Опять толпа издала вопль, но уже вопль ужаса и отчаяния.
— Вот они когда горюют, — сказал Чака, — вот, когда племя твое искренне тоскует.
Ряды его воинов колыхнулись, как волны, в одну сторону, в другую и, подгоняемые копьями, мои соплеменники с ужасными криками стали падать на дно пропасти, вниз, в мрачную глубину…
Отец мой, прости мне слезы. Я слеп, стар. Я плачу, как плачут дети. Всего не перескажешь. Все кончилось скоро, все стихло…
Так погиб Македам, погребенный под телами своих соплеменников, так кончилось племя лангени. Сон моей матери оказался вещим: Чака отомстил за отказ ему в кружке молока.
— Ты проиграл, Мопо! — сказал немного погодя царь. — Мы до краев наполнили наш склад, но смотри, тут есть еще место. Разве некому занять его?
— Есть еще человек, о царь! — отвечал я. — Я тоже из племени лангени, пусть мой труп ляжет здесь!
— Нет, Мопо, нет! Я не нарушу обета, да и кто останется горевать со мной?
— В таком случае никого нет!
— Да нет же, есть, — сказал Чака, — есть у нас с тобой общая сестра, да вот она идет!
Я поднял голову, отец мой, и увидел направляющуюся к нам, закутанную в тигровую шкуру Балеку. Два воина вели ее. Она выступала гордо, как царица, высоко держа голову. Вот она заметила мертвых, они чернели, как стоячая вода в пруду… С минуту она дрожала, поняв, что ее ждет, потом стала перед Чакой, посмотрела ему в глаза и сказала:
— Не видать тебе покоя, Чака, с этой ночи до конца дней твоих, пока тебя не поглотит вечная жизнь. Я сказала.
Чака испуганно отвернулся.
— Мопо, брат мой, — обратилась ко мне Балека, — поговорим в последний раз, на то царская воля!

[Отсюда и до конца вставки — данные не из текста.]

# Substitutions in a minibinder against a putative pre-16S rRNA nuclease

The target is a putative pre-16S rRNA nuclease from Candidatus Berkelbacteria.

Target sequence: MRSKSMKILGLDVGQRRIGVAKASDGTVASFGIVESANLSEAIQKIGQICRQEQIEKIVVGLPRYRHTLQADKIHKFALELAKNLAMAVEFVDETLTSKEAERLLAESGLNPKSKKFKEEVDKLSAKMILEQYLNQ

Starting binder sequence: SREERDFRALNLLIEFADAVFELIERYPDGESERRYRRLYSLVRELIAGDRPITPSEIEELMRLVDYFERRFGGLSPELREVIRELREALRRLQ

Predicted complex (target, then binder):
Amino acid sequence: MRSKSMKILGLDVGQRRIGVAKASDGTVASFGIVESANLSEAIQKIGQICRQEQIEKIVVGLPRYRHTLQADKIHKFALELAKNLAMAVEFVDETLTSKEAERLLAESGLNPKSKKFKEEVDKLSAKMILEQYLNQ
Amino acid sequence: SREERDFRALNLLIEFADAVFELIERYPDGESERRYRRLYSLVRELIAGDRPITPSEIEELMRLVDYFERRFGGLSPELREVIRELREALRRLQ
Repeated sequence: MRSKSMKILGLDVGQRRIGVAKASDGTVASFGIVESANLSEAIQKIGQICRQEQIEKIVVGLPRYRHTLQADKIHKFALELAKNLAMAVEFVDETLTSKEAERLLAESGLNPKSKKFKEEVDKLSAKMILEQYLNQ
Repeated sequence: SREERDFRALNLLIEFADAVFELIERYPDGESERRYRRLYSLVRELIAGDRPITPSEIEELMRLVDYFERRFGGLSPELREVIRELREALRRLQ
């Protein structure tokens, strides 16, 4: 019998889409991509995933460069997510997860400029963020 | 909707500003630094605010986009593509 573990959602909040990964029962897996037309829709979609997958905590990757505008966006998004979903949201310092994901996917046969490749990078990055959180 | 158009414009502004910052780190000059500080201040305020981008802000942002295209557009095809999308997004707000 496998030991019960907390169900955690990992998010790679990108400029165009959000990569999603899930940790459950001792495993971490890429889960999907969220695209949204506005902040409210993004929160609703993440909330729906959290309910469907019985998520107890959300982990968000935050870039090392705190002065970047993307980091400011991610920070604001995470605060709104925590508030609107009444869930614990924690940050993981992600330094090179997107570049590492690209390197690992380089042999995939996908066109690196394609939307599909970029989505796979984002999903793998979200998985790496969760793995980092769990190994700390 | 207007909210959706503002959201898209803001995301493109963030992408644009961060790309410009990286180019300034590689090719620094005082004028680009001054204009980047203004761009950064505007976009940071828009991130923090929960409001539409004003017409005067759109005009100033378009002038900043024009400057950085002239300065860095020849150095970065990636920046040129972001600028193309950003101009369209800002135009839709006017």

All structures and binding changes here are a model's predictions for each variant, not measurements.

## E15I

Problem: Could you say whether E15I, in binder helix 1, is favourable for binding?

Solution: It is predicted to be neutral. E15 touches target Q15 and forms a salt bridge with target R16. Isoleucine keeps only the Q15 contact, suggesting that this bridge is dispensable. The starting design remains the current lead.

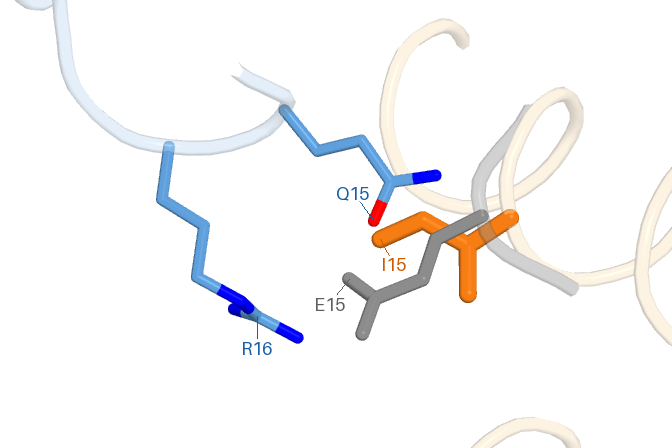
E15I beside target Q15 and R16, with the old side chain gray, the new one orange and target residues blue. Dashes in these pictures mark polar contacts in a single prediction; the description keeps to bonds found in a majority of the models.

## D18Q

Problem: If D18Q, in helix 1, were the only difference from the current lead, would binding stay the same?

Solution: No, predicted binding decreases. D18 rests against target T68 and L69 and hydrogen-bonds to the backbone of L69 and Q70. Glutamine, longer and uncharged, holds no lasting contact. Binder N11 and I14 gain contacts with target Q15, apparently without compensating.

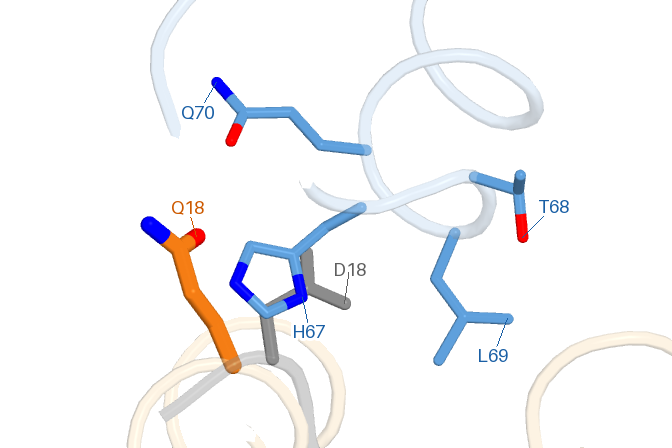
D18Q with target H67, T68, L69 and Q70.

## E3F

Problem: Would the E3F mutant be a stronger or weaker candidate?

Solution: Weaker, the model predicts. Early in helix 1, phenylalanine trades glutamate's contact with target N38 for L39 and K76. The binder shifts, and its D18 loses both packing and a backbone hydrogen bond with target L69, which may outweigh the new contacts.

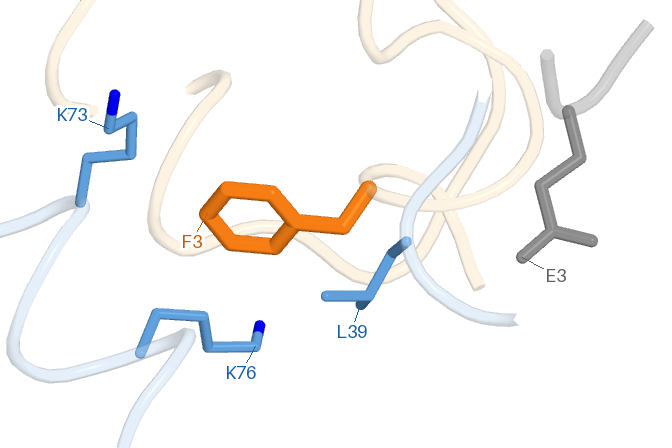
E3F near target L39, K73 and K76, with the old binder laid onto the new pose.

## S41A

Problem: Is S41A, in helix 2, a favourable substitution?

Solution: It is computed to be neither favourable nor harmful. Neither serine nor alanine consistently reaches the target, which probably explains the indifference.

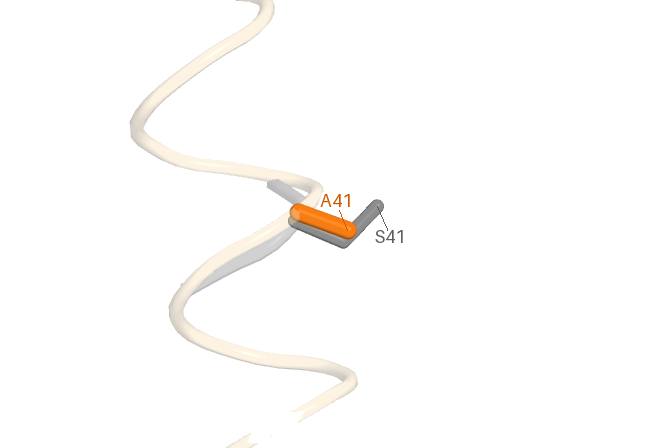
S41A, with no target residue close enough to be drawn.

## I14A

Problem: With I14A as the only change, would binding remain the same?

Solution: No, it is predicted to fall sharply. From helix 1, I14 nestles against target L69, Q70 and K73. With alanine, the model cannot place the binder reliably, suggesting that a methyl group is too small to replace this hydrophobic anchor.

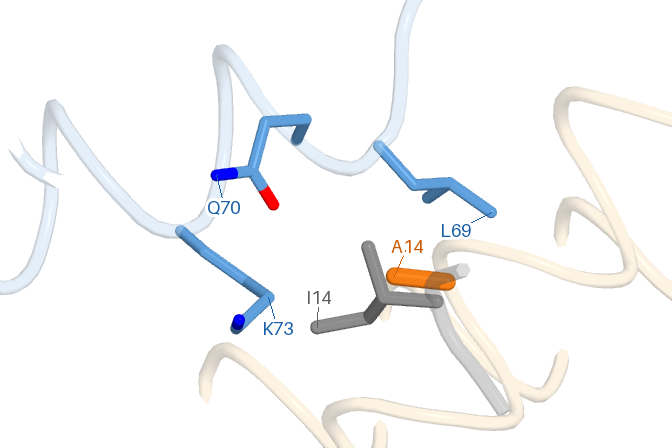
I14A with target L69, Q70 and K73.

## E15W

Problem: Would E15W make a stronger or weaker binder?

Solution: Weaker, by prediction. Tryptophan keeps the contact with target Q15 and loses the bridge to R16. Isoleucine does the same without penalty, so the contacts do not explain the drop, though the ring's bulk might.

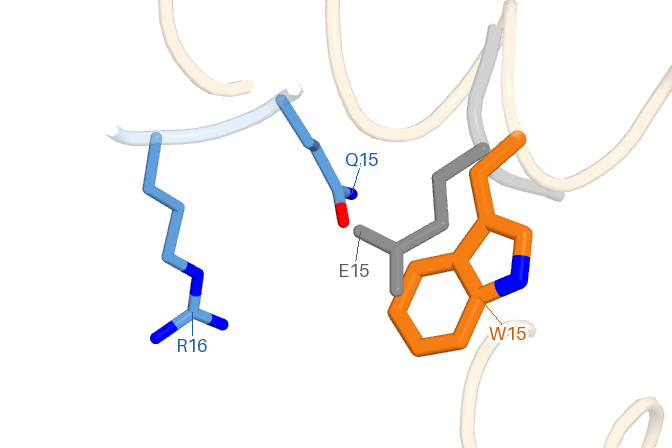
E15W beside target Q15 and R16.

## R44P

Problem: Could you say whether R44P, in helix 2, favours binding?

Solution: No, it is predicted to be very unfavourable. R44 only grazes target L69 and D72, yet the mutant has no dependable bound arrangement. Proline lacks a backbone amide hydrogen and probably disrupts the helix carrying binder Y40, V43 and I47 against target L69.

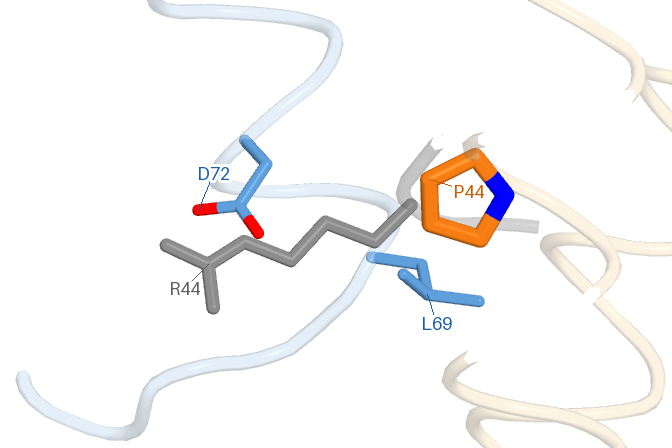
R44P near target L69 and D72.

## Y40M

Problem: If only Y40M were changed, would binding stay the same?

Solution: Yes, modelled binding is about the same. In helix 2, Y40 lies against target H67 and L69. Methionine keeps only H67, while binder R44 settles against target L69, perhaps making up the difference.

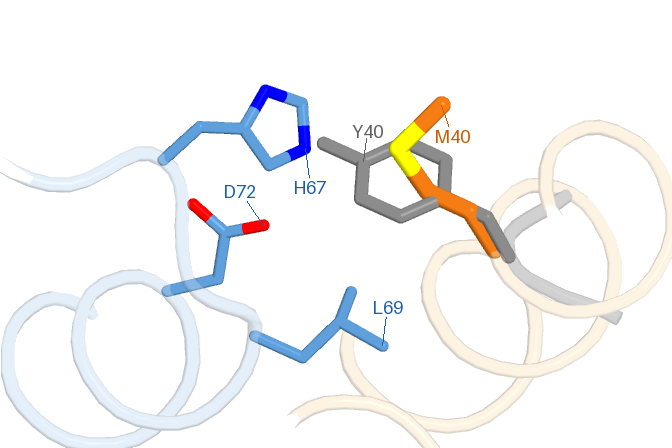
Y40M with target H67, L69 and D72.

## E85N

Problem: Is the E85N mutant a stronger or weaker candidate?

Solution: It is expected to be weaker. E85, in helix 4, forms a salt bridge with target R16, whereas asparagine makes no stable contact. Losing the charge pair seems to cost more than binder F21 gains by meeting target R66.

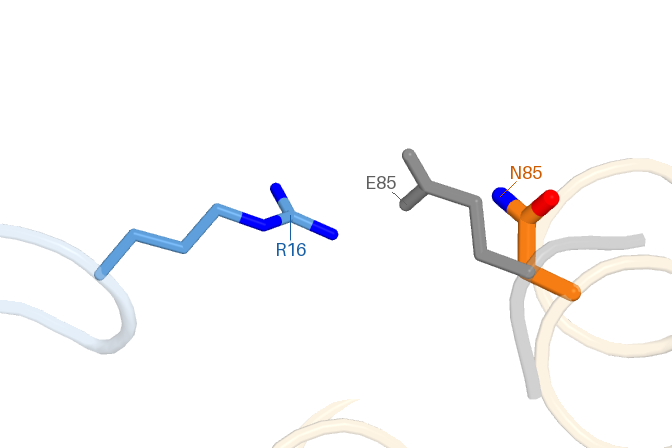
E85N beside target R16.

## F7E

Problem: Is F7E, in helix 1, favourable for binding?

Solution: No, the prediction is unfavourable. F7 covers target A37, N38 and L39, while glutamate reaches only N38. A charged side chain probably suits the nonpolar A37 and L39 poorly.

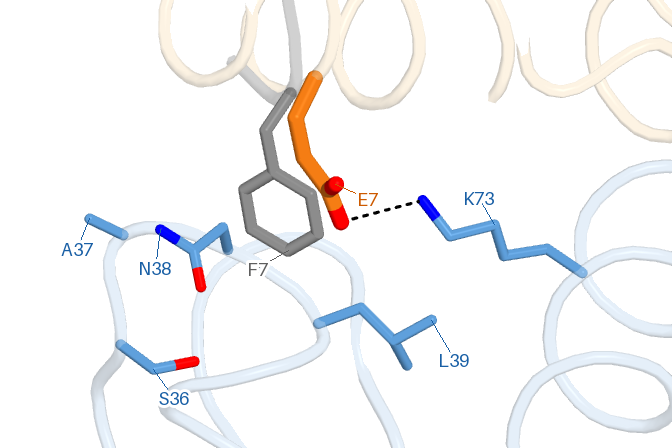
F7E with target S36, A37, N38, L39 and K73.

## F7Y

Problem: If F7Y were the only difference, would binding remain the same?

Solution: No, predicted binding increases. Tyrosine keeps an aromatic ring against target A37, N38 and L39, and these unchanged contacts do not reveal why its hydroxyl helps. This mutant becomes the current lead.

Мы отошли в сторону и стояли одни около трупов. Балека надвинула на брови тигровую шкуру и быстро прошептала:
— Видишь, Мопо, слова мои сбылись. Поклянись теперь, что отомстишь за меня, если будешь жив!
— Клянусь, сестра!
— Прощай, Мопо, мы всегда любили друг друга. Сквозь дымку прошлого я вижу нас детьми, играющими в краалях лангени, будем ли мы снова играть так в иной стране? А теперь, Мопо, — она твердо взглянула на меня широко раскрытыми глазами, — теперь я устала. Я спешу к духам моего племени, я слышу, они зовут меня. Прощай!..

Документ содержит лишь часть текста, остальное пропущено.